Causality cannot be violated. As the number of functional positions and their locations increases, unique identity is an important tool. NMOS provides one scheme of using unique identity and time for each grain that makes up a flow of video essence. In the terminology of SMPTE ST 2110, each frame of video has a unique time stamp. One need only add a unique identity for each audio, video, and control essence stream.
It is now possible to form time coherent alignment of essence, as well as processing control to achieve a determined outcome in any geographic location. Care can be taken to manage timing requirements for a video production service operating at full bandwidth, a monitoring service using compressed signals, a production decision process (which generates a control sequence), and the like. In short, any task can be carried out in a timeline and associated with the necessary processing steps to create flexible workflows meeting the human factors requirements for a given production.
Because this system is cloud native, it can be easily torn down and re-configured to meet the demands of the next shoot, be it breaking news or live sports. Figure 1 shows one representation of an AMPP system. But, AMPP has any number of user-configurable views.
In a second view, shown here as Figure 2, system dynamics for latency management are represented as horizontal bar graphs. This is especially important where understanding critical signal timing is essential to on-air confidence for production operators. Again, this screen shot shows the connected graph of a system along with the signals, processes and locations used, thereby representing the system.

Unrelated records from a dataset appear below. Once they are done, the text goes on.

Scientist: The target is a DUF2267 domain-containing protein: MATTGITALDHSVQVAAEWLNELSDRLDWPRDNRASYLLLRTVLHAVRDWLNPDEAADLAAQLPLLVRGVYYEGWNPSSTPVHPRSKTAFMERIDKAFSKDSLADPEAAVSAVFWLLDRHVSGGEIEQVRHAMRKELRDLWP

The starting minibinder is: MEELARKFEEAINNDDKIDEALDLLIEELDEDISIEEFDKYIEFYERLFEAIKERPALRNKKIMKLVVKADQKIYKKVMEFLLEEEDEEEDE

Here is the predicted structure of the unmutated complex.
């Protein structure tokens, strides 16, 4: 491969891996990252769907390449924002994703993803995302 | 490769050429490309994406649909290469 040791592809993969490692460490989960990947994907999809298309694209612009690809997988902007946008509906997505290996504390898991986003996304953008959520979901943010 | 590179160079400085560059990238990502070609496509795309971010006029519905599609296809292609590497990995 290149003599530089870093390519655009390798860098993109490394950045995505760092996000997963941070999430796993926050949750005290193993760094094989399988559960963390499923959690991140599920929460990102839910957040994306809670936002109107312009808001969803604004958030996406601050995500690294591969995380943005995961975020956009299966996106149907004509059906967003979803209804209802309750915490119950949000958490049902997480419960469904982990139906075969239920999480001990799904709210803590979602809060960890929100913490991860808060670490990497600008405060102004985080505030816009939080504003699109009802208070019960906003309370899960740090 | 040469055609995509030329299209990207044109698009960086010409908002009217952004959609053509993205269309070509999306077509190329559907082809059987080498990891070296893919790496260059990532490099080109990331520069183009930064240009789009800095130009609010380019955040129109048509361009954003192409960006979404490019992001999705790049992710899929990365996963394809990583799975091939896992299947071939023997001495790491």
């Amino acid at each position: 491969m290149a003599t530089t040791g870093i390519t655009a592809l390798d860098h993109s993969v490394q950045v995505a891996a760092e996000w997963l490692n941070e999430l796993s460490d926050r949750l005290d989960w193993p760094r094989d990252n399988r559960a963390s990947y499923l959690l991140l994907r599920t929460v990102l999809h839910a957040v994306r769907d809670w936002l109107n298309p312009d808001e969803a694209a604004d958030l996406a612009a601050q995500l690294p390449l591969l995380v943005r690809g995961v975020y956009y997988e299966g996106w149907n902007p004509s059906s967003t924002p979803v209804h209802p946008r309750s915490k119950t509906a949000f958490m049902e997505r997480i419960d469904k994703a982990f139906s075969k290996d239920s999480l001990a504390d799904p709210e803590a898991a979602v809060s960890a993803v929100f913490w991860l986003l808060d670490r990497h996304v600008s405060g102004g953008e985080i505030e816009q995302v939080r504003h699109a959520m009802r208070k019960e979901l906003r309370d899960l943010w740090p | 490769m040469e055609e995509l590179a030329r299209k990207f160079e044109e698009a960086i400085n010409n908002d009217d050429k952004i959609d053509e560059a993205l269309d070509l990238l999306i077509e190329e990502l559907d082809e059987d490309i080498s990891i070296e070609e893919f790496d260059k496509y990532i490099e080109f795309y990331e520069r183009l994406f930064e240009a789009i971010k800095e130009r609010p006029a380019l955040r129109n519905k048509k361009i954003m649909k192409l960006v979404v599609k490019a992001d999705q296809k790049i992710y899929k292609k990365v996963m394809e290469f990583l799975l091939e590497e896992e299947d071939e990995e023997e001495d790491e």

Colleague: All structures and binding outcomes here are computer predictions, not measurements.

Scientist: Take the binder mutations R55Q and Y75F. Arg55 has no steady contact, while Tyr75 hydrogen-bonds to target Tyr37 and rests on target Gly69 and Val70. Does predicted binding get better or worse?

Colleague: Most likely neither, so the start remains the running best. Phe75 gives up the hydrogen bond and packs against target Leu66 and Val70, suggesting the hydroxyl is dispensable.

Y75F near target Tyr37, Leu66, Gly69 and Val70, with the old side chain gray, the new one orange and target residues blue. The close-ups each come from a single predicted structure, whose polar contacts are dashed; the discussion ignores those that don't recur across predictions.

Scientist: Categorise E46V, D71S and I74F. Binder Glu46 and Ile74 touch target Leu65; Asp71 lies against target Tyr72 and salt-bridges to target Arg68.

The green arrows above point out horizontal timing indicators located at the top of the signal monitors, which are really live icons. The length of the green bar represents the timing position within the timing window. Timing windows are established as part of the system configuration as-built, or deployed. They are shown normalized to fit the length of the video monitor icon to simplify visualization. The green bar then represents accumulated latency for a given signal at the exact point in the system shown by the icon.
In Figure 3, a close-up of the timing bars is shown. In all likelihood, the green bar length will be unique for each icon, or stream, represented. A shorter bar indicates less latency, a longer bar represents longer latency. The system operates acceptably when all the bars stay within the normalized window.
AMPP manages this process. The icons and green bars exist to ensure confidence and facilitate understanding of acceptable system operation. Bars will very likely never be identical. The bars in this case are not identical and do not extend to the limit of the normalized timing window. Both streams are well within the acceptable timing window for stable operation.
GV AMPP certainly faced design challenges. These challenges were reduced to the design goals, which have been discussed above as key to meeting our customers’ needs. In turn, the solutions were developed in tandem with early product adopters ensuring their needs were met. Using cloud native technology, including microservices, enables rapid turn-around for developing new features, new workflows, and new virtual devices. In another aspect, AMPP uses a true foundation of CORE applications or services. In this way, new applications, workflows, and devices all inherit the assurance of latency-managed, cost-optimized operations, which respect human factors.